Sure she was asking the right question, Sarah said, ‘Did you tell her you were selling the shop?’

‘Didn’t have to – somehow, she knew all about it,’ Lois said. ‘She asked me what I was going to do after Cecelia took over the shop, and I told her I was moving back home. I’d promised Cecelia I wouldn’t tell anybody till the deal was complete, but when Angela asked me like that, I was so happy I just told her all about my plans. Oh, dear, you don’t think— I mean, I didn’t think it was so surprising that a member of the family would know what Cecelia was doing. Do you suppose I—’ Thinking she might be put in the wrong for talking out of turn, she began to cry again. All in all, it was a damp morning at headquarters. It took a lot of time, but eventually Sarah assured her she was not at fault. Lois did a hasty repair of her makeup and went back to her shop.

They had found all the money Cecelia had stashed around her house – easily enough to cover what Joey had withdrawn the day he died.
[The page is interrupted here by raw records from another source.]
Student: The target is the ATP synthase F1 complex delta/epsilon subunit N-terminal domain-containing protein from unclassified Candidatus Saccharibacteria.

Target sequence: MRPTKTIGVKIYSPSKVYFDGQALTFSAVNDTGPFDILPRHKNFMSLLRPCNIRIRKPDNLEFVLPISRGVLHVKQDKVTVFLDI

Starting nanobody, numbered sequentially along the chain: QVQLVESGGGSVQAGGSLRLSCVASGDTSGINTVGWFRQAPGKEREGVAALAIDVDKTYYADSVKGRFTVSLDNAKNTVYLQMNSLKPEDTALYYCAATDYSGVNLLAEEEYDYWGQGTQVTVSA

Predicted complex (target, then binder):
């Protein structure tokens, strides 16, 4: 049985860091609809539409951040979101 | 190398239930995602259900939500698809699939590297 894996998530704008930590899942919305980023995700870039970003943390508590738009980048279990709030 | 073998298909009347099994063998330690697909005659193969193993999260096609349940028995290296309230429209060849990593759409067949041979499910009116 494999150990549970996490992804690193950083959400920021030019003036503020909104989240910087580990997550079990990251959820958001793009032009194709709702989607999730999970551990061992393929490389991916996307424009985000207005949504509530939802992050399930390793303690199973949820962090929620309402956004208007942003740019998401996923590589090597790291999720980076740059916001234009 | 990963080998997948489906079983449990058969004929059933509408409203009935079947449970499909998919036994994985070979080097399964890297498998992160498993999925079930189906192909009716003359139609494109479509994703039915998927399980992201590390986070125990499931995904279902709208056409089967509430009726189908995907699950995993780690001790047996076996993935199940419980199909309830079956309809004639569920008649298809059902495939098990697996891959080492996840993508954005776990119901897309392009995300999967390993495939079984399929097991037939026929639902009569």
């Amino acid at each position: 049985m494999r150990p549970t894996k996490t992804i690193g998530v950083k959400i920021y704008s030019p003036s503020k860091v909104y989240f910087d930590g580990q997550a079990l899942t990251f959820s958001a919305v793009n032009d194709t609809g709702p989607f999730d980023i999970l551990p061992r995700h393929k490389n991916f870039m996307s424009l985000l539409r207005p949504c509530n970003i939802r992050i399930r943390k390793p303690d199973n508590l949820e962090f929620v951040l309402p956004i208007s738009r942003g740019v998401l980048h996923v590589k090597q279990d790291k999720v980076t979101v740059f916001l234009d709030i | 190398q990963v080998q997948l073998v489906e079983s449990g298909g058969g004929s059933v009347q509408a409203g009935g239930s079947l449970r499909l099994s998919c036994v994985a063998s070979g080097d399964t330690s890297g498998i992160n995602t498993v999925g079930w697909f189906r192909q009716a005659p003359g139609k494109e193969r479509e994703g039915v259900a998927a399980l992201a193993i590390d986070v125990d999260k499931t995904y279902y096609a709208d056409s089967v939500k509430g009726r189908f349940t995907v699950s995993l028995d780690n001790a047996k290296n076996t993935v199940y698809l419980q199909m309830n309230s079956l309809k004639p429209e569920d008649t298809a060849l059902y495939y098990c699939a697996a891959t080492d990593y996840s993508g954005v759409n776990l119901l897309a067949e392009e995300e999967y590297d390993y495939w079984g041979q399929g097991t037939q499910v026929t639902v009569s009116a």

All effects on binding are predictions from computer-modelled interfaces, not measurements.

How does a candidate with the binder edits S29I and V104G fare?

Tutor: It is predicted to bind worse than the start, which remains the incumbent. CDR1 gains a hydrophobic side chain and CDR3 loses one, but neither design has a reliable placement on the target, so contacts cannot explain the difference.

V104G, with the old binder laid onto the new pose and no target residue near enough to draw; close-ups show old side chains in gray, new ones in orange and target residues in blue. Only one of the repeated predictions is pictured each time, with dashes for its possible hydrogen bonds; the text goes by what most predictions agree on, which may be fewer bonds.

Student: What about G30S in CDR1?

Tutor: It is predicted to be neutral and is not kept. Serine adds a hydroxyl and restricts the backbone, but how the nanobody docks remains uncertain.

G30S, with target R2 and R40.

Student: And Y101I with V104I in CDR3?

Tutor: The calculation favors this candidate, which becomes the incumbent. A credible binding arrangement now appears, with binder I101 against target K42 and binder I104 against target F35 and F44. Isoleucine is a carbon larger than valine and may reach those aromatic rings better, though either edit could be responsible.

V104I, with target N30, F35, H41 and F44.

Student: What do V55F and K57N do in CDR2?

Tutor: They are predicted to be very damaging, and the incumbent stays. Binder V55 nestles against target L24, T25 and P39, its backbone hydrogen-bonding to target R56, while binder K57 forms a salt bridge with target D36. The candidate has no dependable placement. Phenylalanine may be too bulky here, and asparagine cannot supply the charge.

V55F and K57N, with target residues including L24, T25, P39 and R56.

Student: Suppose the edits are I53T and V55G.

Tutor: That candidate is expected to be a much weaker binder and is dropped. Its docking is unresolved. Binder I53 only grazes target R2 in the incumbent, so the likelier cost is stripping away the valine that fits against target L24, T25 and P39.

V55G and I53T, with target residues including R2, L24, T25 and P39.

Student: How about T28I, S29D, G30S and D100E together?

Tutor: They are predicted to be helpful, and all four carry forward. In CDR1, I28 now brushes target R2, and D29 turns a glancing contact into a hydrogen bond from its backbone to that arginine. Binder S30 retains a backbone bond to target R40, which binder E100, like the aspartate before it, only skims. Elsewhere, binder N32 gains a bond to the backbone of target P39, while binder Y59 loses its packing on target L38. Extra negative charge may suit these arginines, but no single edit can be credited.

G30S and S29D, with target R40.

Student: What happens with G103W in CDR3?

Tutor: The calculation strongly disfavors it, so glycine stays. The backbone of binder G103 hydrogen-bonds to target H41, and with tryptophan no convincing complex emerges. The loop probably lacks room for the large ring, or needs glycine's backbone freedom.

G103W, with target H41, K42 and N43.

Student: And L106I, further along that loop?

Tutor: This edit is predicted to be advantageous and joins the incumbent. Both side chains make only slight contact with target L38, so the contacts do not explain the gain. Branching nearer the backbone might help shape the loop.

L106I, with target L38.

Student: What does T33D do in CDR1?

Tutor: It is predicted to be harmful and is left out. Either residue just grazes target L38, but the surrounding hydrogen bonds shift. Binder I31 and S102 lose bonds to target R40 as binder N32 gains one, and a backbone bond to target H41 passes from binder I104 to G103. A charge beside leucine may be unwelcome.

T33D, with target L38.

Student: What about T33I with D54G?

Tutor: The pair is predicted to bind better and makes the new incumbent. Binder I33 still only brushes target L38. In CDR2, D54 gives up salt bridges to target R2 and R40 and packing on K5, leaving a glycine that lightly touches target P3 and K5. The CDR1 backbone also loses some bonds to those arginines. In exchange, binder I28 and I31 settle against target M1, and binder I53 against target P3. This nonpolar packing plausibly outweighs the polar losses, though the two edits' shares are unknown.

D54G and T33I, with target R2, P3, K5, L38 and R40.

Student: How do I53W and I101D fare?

Oscar and Jason had gone to the house yesterday with a subpoena while Cecelia was working, and found it. ‘It was mostly in those pots by the front door, where I said we should look first,’ Oscar said. ‘In cans for that fancy Brazilian coffee she liked.’

Even better than the money, from Sarah’s point of view, was Angela’s purse, which they found, carefully oiled and nested in an old towel, in a bottom drawer. ‘She just couldn’t resist it,’ Oscar crowed. ‘Women and purses, isn’t it amazing?’ They’d put it all back where they found it and swore they left no tracks – they didn’t want her to bolt – but the knowledge that the money and the purse were there put an edge on the day.

‘When I saw that she had put plants in those pots,’ Oscar said, ‘but in smaller pots that she hung inside with hooks – that’s when I knew.’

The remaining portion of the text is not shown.